Independent Lens: Art & Copy

“It was a time when people loved marketing,” says Mary Wells. “They got it. They understood we were all having fun with each other. Life was suddenly perky.” In its golden age, she remembers, advertising constituted a world of wonder, where ideas and money weren’t antithetical. It was a time, according to Art & Copy, when “people” appreciated pitches for Volkswagen and Samsonite. Other people — or perhaps they were the same people — spent long hours conjuring those pitches. It’s not completely clear whose life was “perky.”

This good time was the result of any number of forces, including an increase in consumer spending capacity after World War II and an increase in advertising venues (say, television and highway billboards). It may also have been a function of what Jim Durfee remembers as change in working conditions. No longer were advertising agencies an “old boys’ club” premised on who knew whom, perpetuating “ingrown mediocrity.” Instead, it was a time of blossoming energies, when forward-looking agencies like his (Carl Ally Inc.) started “putting the art director in the same room as the copywriter: that had never been done before.”

Advertising innovators remember this blossoming for Doug Pray’s 2008 documentary, which premieres 26 October as part of the new season of PBS’ Independent Lens. At times, Art & Copy itself resembles fine advertising. It’s good-looking, persuasive, and nostalgic. Do you remember “I ♥ NY”? Do you long for the days when you were encouraged to “Think Different” or sympathized with the guy who lamented, “I can’t believe I ate the whole thing”? Then the film may be telling you a story you’ve heard or at least intuited before. It reaffirms a sense advertising used to be fun and creative and clever. Now, poor us, it’s just repetitive, lazy, and everywhere.
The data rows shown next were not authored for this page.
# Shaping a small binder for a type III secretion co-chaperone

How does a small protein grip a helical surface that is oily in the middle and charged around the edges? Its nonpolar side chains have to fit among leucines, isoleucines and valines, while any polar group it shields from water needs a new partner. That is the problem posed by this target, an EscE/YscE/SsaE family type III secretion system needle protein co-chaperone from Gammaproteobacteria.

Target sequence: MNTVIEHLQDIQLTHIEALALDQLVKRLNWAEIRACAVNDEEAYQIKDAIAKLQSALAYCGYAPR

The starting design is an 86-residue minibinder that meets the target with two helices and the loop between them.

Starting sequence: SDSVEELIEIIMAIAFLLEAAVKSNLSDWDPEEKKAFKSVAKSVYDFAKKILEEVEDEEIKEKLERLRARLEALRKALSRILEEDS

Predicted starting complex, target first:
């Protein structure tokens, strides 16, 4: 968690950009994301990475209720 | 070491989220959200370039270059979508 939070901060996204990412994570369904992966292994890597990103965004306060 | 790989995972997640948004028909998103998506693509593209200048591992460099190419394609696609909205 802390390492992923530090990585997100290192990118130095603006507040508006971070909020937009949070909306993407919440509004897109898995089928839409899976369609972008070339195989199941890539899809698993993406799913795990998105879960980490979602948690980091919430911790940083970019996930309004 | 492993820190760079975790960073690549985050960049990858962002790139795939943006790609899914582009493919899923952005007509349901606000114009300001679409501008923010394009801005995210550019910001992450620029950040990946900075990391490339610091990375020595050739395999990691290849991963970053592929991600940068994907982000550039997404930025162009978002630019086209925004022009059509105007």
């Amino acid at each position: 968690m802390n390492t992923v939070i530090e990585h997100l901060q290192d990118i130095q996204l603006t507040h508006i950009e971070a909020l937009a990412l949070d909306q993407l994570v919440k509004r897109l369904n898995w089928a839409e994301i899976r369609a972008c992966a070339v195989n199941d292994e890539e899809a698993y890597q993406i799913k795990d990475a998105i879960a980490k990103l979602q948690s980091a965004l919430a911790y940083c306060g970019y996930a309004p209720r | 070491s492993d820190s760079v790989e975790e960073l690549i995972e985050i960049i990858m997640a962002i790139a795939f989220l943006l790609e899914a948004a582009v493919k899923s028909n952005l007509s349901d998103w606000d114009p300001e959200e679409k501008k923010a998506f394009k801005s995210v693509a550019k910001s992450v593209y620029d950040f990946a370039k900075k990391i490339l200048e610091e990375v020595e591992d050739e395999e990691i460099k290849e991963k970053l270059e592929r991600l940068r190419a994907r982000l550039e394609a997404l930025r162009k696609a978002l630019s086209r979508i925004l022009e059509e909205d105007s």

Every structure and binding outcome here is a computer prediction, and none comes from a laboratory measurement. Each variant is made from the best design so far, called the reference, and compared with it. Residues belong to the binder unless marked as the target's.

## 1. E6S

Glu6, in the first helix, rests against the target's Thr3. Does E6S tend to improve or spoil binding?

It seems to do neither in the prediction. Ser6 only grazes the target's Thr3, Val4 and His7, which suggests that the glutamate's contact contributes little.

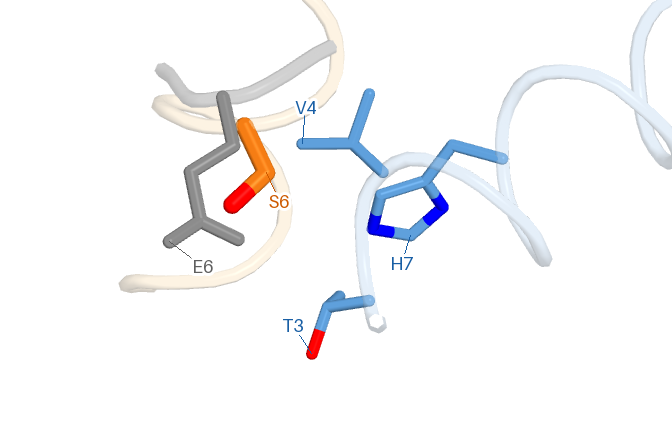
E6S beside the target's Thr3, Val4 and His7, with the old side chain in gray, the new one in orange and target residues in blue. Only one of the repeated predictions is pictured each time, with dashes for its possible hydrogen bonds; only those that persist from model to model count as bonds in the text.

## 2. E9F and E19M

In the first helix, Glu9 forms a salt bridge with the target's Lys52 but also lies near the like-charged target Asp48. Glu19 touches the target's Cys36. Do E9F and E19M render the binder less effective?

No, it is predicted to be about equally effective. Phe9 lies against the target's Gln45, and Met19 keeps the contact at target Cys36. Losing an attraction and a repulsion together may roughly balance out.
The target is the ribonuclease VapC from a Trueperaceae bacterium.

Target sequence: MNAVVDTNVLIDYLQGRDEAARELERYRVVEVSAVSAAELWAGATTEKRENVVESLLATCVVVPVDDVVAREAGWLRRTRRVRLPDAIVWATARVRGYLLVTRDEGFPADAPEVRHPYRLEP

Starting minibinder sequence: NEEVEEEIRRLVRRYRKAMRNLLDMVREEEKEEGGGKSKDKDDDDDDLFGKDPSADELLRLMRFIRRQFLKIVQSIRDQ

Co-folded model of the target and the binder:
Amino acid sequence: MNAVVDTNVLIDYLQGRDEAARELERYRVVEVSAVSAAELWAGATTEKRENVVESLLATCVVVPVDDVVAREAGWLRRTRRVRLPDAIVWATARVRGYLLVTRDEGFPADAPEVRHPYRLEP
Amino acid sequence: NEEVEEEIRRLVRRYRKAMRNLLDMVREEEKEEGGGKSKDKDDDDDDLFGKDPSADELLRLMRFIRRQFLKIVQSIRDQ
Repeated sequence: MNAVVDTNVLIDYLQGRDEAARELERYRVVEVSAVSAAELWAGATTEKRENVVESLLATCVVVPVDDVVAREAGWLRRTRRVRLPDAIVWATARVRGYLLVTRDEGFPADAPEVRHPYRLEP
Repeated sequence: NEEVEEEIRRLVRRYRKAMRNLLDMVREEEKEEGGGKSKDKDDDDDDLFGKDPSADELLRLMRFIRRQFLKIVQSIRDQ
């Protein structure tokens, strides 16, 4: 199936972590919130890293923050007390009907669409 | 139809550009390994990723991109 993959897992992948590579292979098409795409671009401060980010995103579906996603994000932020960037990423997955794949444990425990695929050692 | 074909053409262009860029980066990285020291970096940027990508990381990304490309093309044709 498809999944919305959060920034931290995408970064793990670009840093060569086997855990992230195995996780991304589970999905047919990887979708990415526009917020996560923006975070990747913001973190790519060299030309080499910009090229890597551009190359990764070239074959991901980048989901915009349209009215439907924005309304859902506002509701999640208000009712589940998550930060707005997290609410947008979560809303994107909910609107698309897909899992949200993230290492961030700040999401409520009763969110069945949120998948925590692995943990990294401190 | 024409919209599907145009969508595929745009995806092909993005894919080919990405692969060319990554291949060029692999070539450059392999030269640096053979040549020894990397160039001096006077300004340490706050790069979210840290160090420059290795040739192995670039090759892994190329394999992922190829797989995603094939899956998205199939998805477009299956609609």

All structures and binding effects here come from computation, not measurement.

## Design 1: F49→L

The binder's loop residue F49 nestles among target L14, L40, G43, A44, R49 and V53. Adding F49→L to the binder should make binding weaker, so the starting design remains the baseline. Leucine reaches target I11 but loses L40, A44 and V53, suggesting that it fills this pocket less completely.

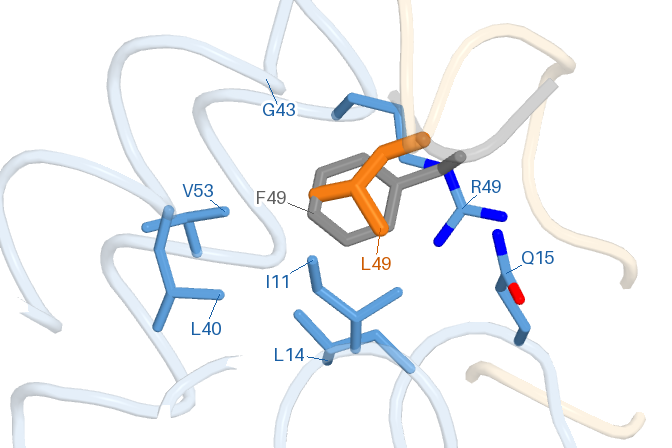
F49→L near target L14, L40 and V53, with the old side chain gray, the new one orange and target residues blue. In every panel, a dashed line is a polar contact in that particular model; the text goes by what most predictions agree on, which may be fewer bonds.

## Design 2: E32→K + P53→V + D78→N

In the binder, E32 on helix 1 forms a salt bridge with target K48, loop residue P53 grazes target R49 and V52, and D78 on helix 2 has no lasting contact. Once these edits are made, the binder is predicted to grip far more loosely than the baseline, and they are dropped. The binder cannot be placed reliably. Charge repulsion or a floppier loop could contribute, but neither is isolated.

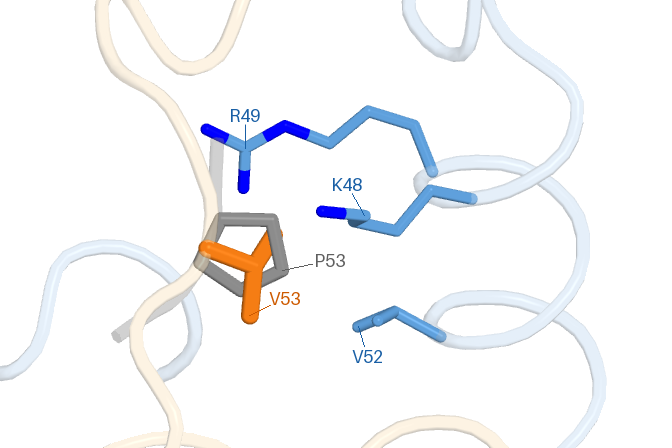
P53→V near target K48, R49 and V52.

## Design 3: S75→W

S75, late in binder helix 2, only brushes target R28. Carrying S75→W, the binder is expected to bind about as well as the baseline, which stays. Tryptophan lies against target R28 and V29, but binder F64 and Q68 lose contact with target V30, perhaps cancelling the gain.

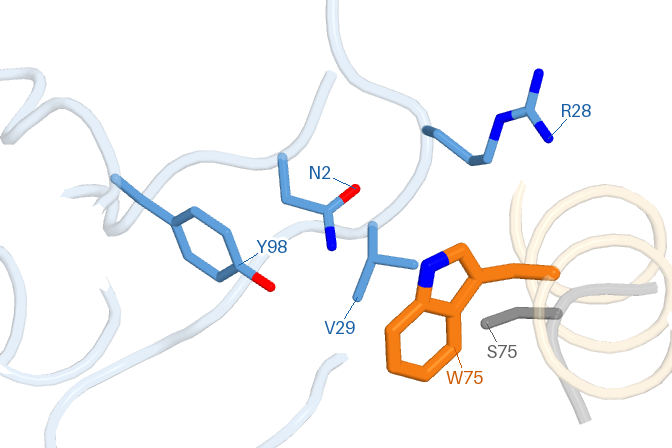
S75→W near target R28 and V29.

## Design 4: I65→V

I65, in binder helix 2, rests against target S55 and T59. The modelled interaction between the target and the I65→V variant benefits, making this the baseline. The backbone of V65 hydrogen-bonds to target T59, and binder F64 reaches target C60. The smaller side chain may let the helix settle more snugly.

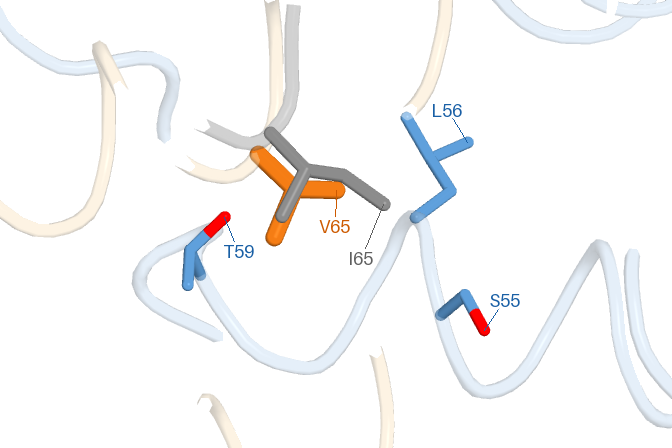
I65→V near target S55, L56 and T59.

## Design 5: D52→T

As the film draws comparisons between then and now, it’s clear that then is much preferred. If Nike’s “Just Do It” campaign was elegant and smart (and enduring: see LeBron’s latest version), today’s marketing is mostly crass, even repellent. The advertising “people” in Art & Copy see themselves as rebels: they surfed as kids, they studied art, they resisted formula. They brought out the best in clients (Tommy Hilfiger gushes that George Lois’ campaign actually inspired him to make better clothes: “He turbocharged my success and then it took off”). They told stories in commercials, and sometimes, they didn’t even show the product in a spot. They remember the 1984 Apple ad, the one that ran one time only, during the Superbowl, with reverence.

In seeking to reflect “people’s lives in a way that touched them,” they didn’t kowtow to obtuse or shortsighted clients, but instead considered — and “knew” — what consumers wanted. Advertising was an exciting field that encouraged originality. “I think what you can do,” says Wells (who worked at Doyle Dane Bernbach before she founded Wells Rich Greene), “is manufacture any feeling you want to manufacture.” It was a field where talent and insight were factors in success. She goes on, “I was born with a gift for sensing what it is that will turn you on.” Jeff takes it another step, seeing his work as a means to create not just desire but also, a sense of community. “I make stuff,” he says, “I put it in people’s faces. It changes them and it’s really a rush to have it happen to millions of people at once.”

It’s an admirable ideal, that ads might achieve goals beyond making money for companies who hire the ad companies. And sometimes, as in the case of Wieden+Kennedy’s campaign for Nike in 1995, including the “If You Let Me Play Sports” TV spot, such a goal seems explicit. Following this ad, the film includes a short series of women-on-the-street interviews, testimonies to the ad’s effectiveness. Girls (and everyone else) will be better off, the campaign argues, if they play sports, and oh yes, purchase Nike gear.

The film opens and closes on Chad Tiedeman, a billboard rotator. Each day he goes out on the road to change the images on billboards. It’s a job his family has performed for generations, “since 1930-something,” says Tiedeman. “I’ve never been out of work,” he adds. As the camera looks up at Tiedeman on the job, the billboard frame majestic and angular against a blue sky. “I don’t know any of the people who make the ads,” he observes, “Not personally, no.” With this, Art & Copy briefly indicates that the creativity of ad people is not directly connected to labor or even to consumption. While the conjuring and promoting of ideas can be exhilarating, the process of advertising is also, always, about making money.